RESTful web services book

I’ve tended to assume that I understood the REST vs SOAP distinction in web services, though as it has turned out most of the WS work I’ve done up to now has been in SOAP/WSDL territory. So REST was something I’d read blog posts about, but not used seriously. Today I got a copy of Leonard Richardson and Sam Ruby’s book RESTful web services. Julie our admin dropped the newly-delivered book off at my desk about 9.30. As I usually do, I flicked through the contents to get a sense of the book before parking it on The Pile of things Intended To Be Read (eventually). A few hours later I’d read the first four chapters thoroughly and skimmed the rest of the book. This is a really well-written book, striking – for me – the perfect balance between explaining the principles and showing the techniques. Too many other CS text books either give you recipes to follow slavishly and leave you to reverse-engineer the principles, or else they part company with the ground and never return. Anyway, big kudos to Richardson and Ruby for a job well done.

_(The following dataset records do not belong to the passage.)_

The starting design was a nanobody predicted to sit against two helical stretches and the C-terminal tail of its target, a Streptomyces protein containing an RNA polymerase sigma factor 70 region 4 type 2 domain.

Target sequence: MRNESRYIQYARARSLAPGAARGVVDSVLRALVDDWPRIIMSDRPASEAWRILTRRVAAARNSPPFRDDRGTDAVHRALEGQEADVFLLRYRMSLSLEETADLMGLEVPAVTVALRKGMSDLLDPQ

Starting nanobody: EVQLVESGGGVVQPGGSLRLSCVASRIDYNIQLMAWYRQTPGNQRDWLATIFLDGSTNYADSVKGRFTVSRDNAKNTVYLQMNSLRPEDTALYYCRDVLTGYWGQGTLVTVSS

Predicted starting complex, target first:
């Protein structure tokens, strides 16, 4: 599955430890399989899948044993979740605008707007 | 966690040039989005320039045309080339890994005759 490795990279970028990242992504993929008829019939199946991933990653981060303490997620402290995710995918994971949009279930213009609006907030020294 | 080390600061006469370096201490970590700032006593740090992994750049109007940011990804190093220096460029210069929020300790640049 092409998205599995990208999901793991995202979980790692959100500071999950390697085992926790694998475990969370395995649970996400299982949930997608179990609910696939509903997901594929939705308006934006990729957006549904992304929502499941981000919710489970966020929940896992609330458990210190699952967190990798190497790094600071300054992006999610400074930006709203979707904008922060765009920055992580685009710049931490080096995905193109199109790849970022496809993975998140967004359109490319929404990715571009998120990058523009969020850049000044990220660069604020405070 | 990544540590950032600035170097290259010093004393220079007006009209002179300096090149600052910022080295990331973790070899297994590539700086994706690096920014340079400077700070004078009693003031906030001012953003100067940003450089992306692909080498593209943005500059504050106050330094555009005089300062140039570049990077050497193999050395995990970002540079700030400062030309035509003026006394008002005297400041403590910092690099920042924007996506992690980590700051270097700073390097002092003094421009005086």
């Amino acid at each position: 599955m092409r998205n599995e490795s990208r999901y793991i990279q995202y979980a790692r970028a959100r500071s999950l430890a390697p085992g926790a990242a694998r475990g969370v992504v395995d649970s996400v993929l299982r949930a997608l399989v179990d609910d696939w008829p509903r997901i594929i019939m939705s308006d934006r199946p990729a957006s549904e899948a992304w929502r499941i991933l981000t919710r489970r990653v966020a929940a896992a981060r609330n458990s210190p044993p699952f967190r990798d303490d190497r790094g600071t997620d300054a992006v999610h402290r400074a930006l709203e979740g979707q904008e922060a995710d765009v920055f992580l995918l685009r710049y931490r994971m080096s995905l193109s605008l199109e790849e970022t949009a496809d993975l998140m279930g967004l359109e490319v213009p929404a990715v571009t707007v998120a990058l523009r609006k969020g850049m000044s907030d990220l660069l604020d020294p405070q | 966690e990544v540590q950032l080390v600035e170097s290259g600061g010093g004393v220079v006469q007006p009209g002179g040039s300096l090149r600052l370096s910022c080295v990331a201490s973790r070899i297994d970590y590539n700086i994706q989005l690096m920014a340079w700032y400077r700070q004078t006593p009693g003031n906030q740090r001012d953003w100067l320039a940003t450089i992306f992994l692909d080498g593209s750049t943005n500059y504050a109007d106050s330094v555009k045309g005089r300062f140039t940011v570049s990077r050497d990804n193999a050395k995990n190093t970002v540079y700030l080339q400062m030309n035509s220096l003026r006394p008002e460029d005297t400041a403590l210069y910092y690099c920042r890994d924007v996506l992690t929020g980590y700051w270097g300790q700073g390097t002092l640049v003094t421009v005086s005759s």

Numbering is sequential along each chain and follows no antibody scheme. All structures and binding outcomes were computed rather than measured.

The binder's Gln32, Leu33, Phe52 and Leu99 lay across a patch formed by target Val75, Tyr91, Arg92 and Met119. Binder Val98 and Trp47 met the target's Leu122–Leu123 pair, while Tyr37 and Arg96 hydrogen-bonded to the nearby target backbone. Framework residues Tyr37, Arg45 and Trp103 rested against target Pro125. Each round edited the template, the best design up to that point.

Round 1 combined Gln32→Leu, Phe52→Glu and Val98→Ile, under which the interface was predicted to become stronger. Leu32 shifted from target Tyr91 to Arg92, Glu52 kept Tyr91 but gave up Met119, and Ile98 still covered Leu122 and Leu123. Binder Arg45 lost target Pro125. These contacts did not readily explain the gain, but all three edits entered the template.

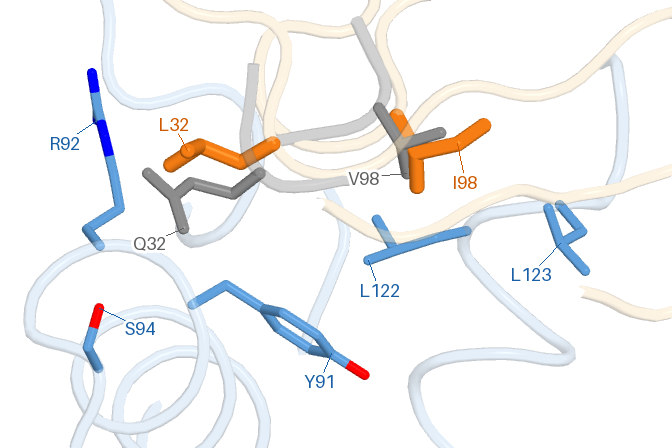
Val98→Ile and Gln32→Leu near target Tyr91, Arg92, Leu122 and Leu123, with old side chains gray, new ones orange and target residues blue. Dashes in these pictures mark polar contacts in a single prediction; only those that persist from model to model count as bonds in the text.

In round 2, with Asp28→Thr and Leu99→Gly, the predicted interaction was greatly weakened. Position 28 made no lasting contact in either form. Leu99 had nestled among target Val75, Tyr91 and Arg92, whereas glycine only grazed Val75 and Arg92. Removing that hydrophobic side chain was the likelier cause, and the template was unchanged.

So, I now get REST. I don’t know that I completely buy all of the arguments, but only because I have a research interest in automation and agent systems, and I think those need more scaffolding. It seems to me that REST works particularly well – and the book makes a compelling case that it does – when you have a team of human developers trying to build usable, useful applications to deploy today. That’s a big and important aim, no doubt, and good luck to them. However, if you want to build an autonomous system over a web services foundation, I think you probably need some of the things that SOAP and WS-* were reaching for. The problems with Big Web Services, as I see them, lie in the imperfect execution of the design and specification processes, rather than being fundamentally in a blind alley. I haven’t (yet) caught the meme that REST good, Old School web services bad-in-principle. That being said, I think it would make an interesting investigation to think about layering an agent architecture over a RESTful base. Something to work on. Oh, and WADL looks interesting – something else to follow up on.

Richardson and Ruby’s book is O’Reilly, so they have an animal picture on the front cover. In this case, a vulpine phalanger. Is that obscure or what? Note to self: write book for O’Reilly before all the cute animals are taken, and you’re left with a choice of slug, horsefly or amoeba!